__Task prompt__.
Two lines below mark the span: the one containing "## E23L and A40D" and the one containing "Binder E23 lies". Set down both, plus every line between, exactly as they stand, and nothing else.

[Stored data]
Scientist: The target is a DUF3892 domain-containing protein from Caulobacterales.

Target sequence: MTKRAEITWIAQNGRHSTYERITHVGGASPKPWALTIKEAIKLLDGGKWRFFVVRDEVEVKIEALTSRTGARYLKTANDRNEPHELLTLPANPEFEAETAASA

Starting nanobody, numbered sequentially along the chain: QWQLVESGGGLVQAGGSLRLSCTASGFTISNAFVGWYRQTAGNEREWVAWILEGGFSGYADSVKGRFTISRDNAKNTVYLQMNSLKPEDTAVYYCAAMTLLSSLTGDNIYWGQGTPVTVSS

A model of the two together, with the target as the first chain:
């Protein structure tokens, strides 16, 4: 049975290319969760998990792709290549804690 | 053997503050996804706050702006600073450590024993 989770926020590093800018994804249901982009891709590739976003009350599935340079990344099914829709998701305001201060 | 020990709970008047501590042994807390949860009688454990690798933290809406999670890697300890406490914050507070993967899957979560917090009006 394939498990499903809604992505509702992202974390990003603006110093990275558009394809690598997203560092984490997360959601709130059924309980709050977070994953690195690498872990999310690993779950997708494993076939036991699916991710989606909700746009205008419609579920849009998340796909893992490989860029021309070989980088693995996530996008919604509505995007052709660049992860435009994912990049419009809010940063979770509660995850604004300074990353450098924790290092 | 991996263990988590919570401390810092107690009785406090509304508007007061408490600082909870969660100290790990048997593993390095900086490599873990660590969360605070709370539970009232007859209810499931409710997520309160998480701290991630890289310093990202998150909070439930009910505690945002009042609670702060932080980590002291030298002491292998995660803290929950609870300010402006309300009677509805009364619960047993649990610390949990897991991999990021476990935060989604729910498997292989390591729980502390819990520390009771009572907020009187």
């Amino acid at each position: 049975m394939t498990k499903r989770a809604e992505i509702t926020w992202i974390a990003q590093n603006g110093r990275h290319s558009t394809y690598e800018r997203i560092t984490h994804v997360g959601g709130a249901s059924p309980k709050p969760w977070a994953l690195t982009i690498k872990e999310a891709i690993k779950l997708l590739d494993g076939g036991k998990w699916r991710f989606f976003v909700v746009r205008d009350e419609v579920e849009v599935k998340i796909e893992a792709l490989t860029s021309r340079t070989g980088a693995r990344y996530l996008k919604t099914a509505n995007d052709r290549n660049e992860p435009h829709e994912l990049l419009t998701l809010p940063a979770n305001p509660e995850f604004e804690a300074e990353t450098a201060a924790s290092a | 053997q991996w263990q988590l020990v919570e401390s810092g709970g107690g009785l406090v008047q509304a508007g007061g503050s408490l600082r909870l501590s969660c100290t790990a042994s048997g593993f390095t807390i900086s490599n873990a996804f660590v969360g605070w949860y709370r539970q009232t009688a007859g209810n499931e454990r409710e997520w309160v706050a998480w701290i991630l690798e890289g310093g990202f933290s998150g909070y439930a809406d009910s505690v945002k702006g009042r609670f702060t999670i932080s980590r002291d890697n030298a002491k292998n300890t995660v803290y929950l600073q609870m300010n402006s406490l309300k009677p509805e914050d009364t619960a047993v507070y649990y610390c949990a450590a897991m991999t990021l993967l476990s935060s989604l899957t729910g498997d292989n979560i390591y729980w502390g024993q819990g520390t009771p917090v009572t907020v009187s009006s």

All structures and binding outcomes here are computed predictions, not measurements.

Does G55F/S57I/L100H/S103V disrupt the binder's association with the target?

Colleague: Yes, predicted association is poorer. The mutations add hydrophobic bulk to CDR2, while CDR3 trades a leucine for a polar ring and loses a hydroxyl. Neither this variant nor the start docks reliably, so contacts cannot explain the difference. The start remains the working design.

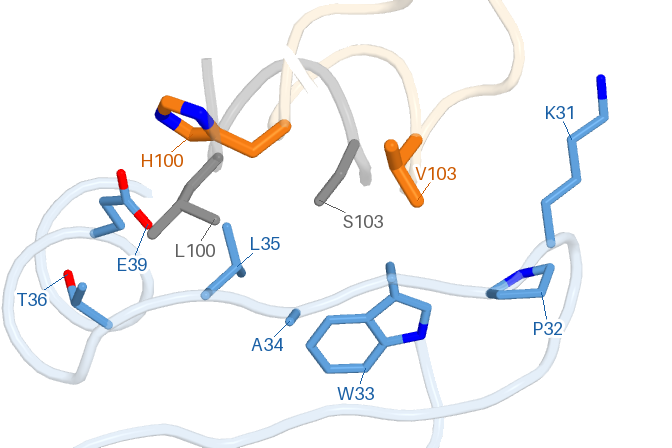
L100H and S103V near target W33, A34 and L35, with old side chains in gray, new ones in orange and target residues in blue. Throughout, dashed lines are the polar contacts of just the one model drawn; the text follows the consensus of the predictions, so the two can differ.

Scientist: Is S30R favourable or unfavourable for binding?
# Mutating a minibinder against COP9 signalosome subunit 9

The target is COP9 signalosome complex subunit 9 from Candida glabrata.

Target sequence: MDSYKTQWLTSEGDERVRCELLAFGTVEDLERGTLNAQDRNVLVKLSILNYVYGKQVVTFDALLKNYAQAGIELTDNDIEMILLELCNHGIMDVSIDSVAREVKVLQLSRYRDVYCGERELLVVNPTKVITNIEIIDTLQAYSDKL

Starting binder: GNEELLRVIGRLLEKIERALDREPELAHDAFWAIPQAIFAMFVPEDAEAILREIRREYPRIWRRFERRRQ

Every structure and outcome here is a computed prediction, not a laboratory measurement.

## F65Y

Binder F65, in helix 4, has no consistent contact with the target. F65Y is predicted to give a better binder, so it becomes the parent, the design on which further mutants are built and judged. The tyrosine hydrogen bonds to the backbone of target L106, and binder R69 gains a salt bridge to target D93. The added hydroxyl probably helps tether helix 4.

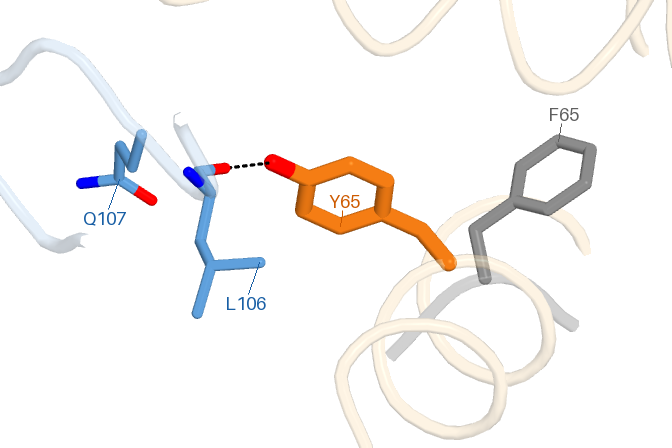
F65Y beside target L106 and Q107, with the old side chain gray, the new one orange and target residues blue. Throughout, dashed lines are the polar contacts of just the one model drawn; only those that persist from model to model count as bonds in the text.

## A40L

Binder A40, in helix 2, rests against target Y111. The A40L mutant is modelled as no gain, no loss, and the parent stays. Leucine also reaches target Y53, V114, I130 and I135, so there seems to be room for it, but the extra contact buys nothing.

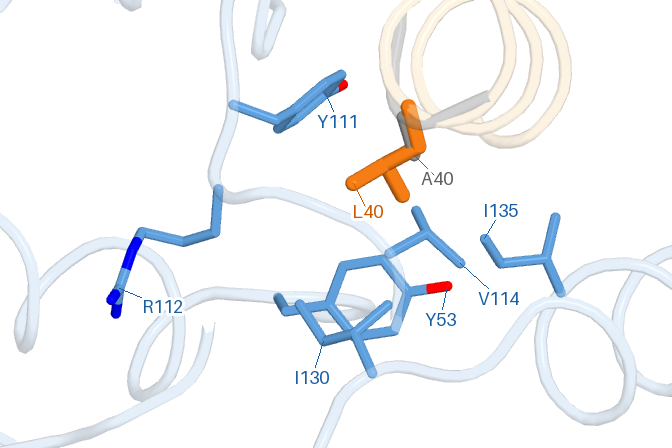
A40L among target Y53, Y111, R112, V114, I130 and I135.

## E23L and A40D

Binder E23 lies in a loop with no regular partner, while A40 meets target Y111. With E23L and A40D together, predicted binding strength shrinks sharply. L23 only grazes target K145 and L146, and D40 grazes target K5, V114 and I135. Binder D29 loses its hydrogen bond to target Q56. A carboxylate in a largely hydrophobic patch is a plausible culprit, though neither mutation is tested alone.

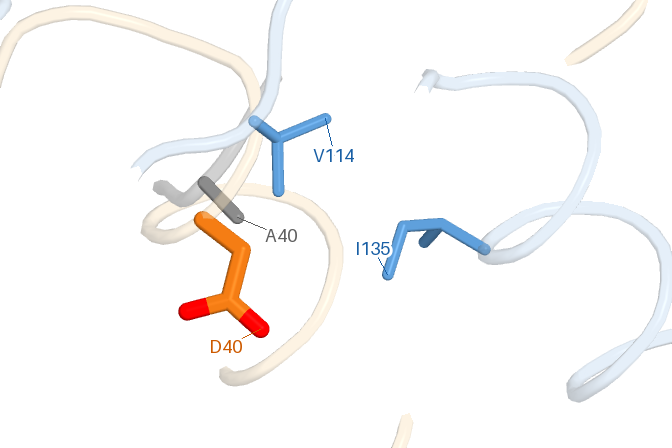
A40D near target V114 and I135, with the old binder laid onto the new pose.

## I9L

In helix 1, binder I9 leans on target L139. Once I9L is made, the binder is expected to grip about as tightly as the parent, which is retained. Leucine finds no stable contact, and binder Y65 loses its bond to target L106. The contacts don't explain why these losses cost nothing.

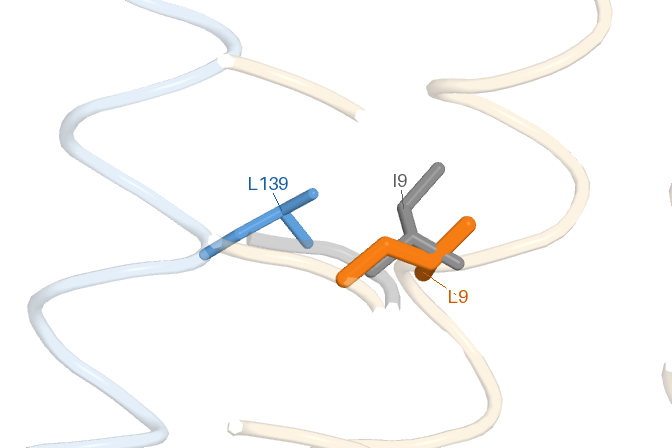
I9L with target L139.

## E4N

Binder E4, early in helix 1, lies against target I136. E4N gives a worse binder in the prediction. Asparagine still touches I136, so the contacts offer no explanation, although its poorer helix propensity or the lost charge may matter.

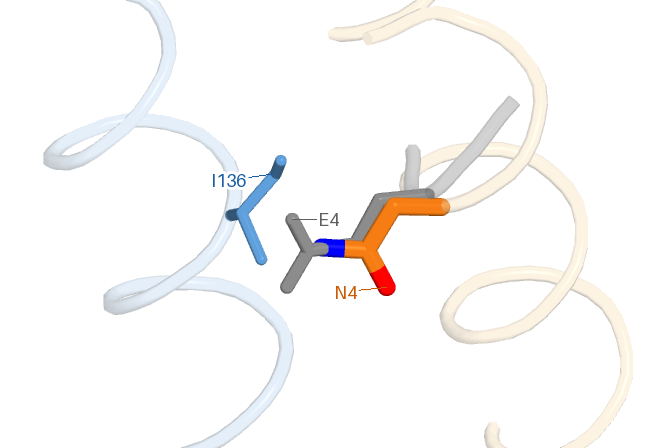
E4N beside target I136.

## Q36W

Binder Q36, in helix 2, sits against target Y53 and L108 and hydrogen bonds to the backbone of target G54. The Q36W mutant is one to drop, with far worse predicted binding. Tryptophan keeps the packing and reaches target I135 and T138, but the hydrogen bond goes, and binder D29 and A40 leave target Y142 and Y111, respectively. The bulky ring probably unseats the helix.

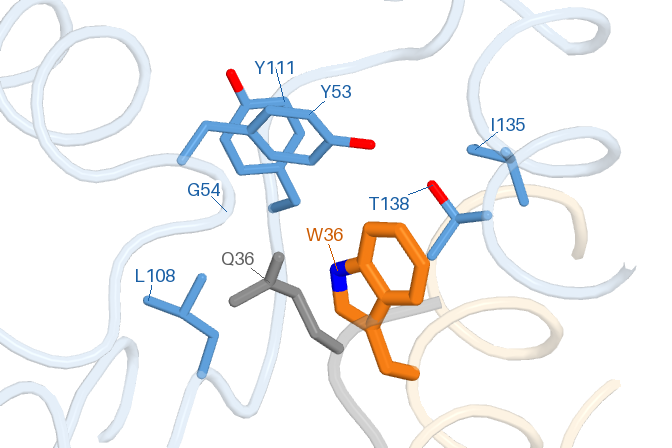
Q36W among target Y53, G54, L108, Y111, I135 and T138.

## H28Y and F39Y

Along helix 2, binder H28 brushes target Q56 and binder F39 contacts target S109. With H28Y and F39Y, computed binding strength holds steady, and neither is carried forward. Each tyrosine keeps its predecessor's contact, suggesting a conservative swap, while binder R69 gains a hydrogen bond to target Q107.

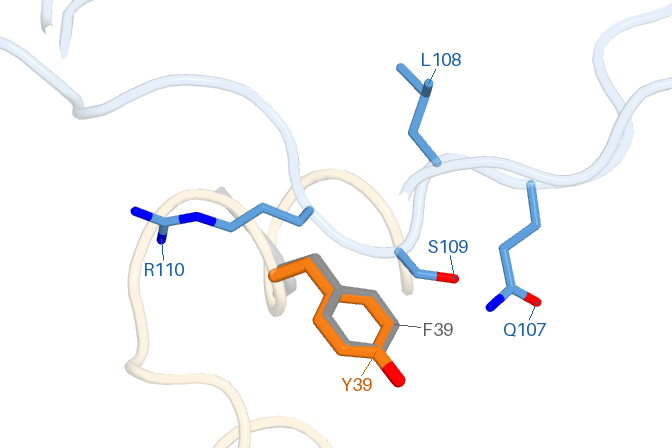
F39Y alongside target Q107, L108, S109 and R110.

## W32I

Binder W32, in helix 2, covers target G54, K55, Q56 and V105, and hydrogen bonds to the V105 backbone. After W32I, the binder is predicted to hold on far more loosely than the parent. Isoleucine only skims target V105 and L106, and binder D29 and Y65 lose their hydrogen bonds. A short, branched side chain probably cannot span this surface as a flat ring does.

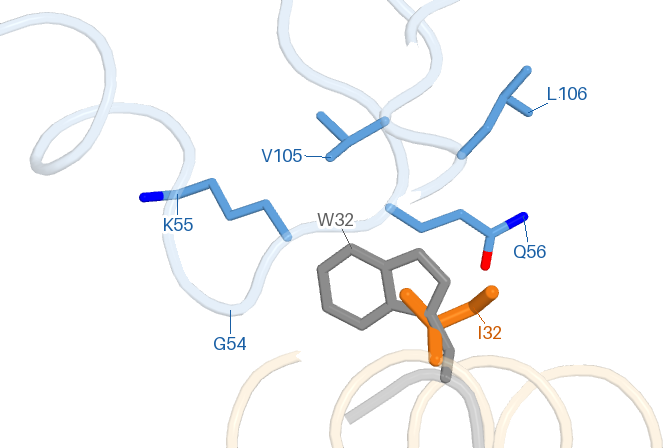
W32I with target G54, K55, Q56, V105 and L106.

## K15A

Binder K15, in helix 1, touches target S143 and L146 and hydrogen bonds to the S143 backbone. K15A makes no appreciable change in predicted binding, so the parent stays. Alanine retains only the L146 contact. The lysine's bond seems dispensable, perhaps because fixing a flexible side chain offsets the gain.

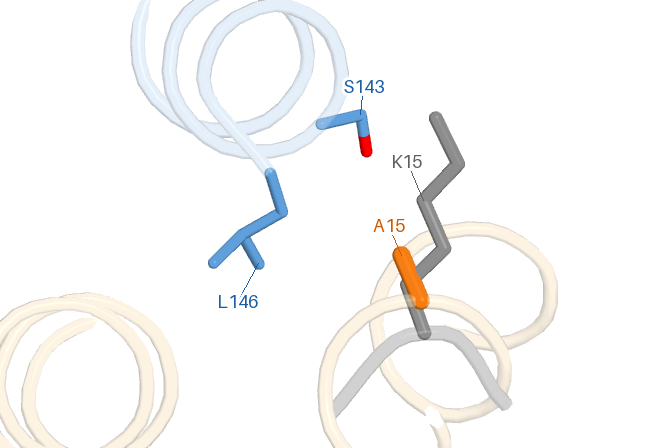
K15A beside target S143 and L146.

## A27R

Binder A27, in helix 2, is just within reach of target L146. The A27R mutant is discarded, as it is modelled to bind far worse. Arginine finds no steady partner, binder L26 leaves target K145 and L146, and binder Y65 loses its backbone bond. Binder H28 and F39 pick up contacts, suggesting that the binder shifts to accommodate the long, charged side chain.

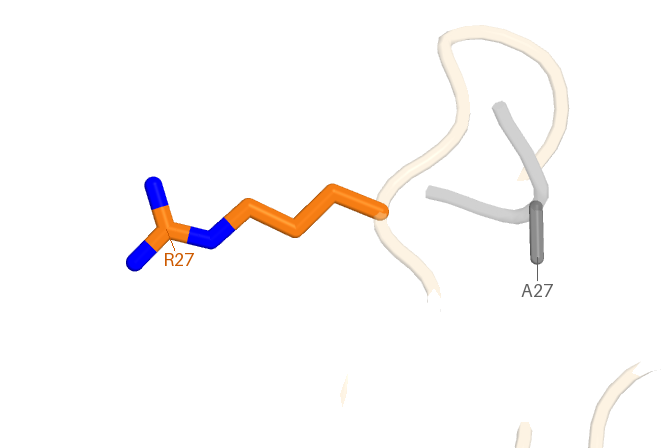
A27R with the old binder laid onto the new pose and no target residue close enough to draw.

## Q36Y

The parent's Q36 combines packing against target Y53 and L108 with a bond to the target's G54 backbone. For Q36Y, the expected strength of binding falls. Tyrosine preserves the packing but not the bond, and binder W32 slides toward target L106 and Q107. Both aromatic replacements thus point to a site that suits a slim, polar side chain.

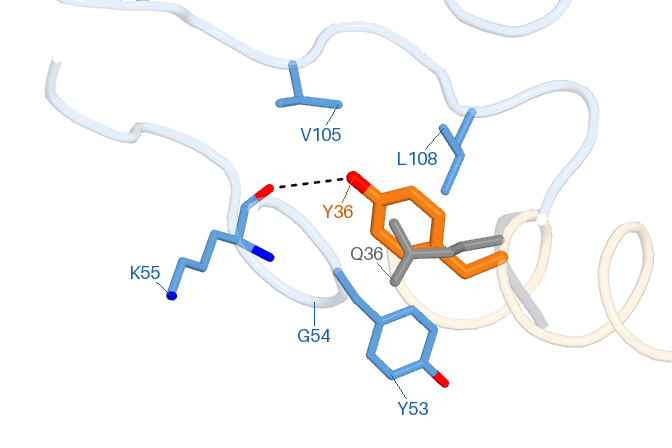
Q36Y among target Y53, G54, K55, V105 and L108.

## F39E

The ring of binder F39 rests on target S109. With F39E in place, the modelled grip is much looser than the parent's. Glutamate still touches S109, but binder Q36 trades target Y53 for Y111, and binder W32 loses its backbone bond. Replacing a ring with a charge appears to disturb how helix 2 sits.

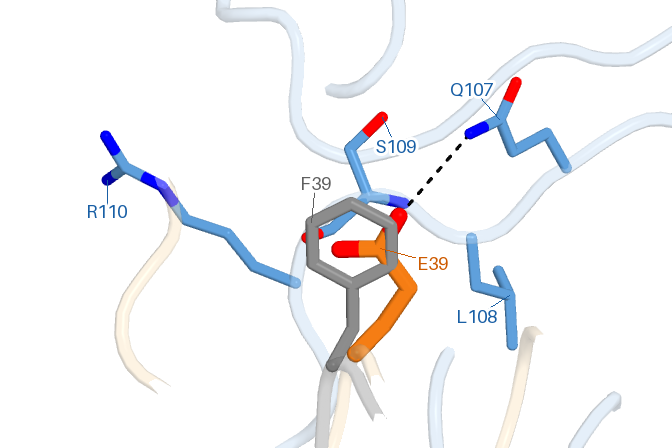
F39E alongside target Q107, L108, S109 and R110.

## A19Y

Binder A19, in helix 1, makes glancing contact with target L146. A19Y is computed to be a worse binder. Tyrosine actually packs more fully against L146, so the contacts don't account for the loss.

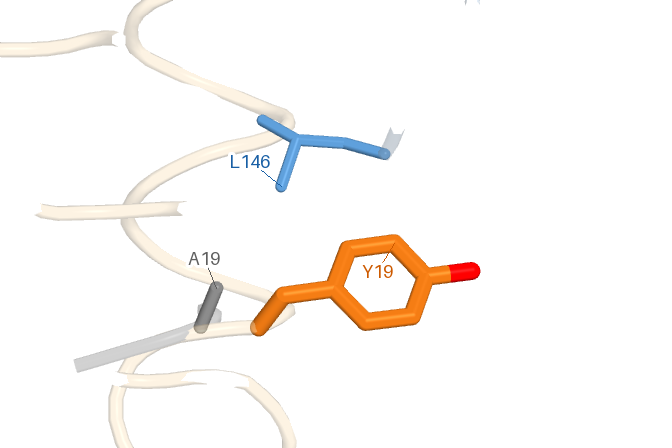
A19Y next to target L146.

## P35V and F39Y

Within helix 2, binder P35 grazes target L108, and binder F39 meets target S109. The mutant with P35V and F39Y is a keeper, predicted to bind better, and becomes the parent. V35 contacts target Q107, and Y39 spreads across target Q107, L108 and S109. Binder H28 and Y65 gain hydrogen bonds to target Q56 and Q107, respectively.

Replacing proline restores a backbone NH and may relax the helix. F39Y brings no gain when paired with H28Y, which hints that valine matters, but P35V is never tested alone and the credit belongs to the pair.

__Result of the task__.
## E23L and A40D

Binder E23 lies in a loop with no regular partner, while A40 meets target Y111. With E23L and A40D together, predicted binding strength shrinks sharply. L23 only grazes target K145 and L146, and D40 grazes target K5, V114 and I135. Binder D29 loses its hydrogen bond to target Q56. A carboxylate in a largely hydrophobic patch is a plausible culprit, though neither mutation is tested alone.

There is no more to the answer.